Я потом, уже в палате, пытался объяснить, что случилось непредвиденное, что я не хотел. Но кто поверит человеку, который три дня назад ветерану войны поставил на задницу стакан?

Зарубин и не поверил.

Потом независимое расследование определило, что накануне кружкой Эсмарха пользовались женщины и, каким-то образом, туда попал чай. Вернее, чаинки, которые и забили наконечник прибора.

Зарубин всё равно меня не простил.

Лечение препаратами не помогало, и мне назначили день, чтобы откачивать жидкость из моего пузыря. Но…

Мне было шестнадцать лет, и в ту зиму я пару раз прокатнулся на лыжах с самой красивой на свете девушкой. Но два раза на лыжах — и всё.

И вот, когда я оказался в больнице, она неожиданно пришла. А потом стала приходить регулярно. Я не ходил — я не чуял под собой земли, я летал по больнице! Я всякий раз рассказывал этой девушке смешные истории, и она смеялась. А мне так нравилось, когда она смеялась. Наверное, несмотря на свои шестнадцать лет, я чувствовал, я уже понимал, что если девушка тебе смеётся, то ты ей нравишься.

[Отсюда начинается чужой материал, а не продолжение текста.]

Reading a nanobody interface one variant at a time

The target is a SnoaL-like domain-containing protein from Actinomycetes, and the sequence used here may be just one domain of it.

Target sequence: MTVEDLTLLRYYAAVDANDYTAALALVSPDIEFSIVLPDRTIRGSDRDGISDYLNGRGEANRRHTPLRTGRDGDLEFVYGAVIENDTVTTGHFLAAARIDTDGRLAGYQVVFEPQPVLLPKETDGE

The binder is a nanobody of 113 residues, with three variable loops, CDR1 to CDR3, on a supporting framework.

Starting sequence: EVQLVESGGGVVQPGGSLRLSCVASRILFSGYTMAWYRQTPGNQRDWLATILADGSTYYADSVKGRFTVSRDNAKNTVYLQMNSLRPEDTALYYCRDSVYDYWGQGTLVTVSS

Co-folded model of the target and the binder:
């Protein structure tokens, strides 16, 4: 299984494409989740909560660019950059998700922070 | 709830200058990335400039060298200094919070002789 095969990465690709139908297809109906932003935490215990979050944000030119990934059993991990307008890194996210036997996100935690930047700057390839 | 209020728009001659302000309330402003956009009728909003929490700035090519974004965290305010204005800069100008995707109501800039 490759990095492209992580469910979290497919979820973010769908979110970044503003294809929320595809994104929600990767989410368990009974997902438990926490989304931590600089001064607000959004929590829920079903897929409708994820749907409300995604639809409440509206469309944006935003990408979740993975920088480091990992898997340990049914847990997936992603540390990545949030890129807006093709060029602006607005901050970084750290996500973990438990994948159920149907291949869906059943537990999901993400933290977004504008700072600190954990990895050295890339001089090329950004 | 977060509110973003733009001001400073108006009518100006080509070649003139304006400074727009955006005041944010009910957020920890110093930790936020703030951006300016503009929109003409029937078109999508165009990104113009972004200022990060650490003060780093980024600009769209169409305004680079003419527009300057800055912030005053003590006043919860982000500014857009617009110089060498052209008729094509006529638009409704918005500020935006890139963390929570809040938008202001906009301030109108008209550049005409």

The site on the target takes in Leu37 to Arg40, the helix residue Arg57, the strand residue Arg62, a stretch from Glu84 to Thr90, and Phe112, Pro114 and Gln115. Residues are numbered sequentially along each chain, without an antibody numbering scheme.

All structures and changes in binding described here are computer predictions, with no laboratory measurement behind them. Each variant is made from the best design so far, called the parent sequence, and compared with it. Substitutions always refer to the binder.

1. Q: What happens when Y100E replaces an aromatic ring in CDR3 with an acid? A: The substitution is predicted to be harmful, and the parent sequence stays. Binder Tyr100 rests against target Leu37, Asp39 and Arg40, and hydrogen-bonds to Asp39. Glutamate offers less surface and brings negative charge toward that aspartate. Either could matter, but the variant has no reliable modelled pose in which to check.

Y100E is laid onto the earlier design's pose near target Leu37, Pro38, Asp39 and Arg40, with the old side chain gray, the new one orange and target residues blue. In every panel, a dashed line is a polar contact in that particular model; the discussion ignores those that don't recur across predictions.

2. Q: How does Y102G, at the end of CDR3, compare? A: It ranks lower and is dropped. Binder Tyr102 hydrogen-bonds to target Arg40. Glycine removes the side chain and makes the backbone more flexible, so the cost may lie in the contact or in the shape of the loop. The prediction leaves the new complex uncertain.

И тут как-то утром врач Боровая, простукивая границы воспаления, не обнаружила их на обычном месте. Они значительно сузились. Потом ещё и ещё. Врачи не могли этого объяснить. Собирали консилиум, все стучали у меня пальцами по спине. Жидкости не было

Плеврит сдал позиции, и через несколько дней состояние моего здоровья пришло в норму.

А болезни уже и не могло быть места в моём организме.

Потому что его весь уже заполнила Любовь…

Шенк

Мой преподаватель по баяну Виктор Фёдорович Меркушев посоветовал мне после десятого класса поступать в культпросвет. Два года я проходил в музыкальную школу и, как мне показалось, в музыке преуспел. Наверное, это показалось и моим учителям: они выдали мне Свидетельство об окончании этой музыкальной школы, в которой учиться нужно было три года, а я уже через два уже играл «Амурские волны», пьесу, которая завершала курс самоучителя игры на баяне. И — чего меня ещё держать?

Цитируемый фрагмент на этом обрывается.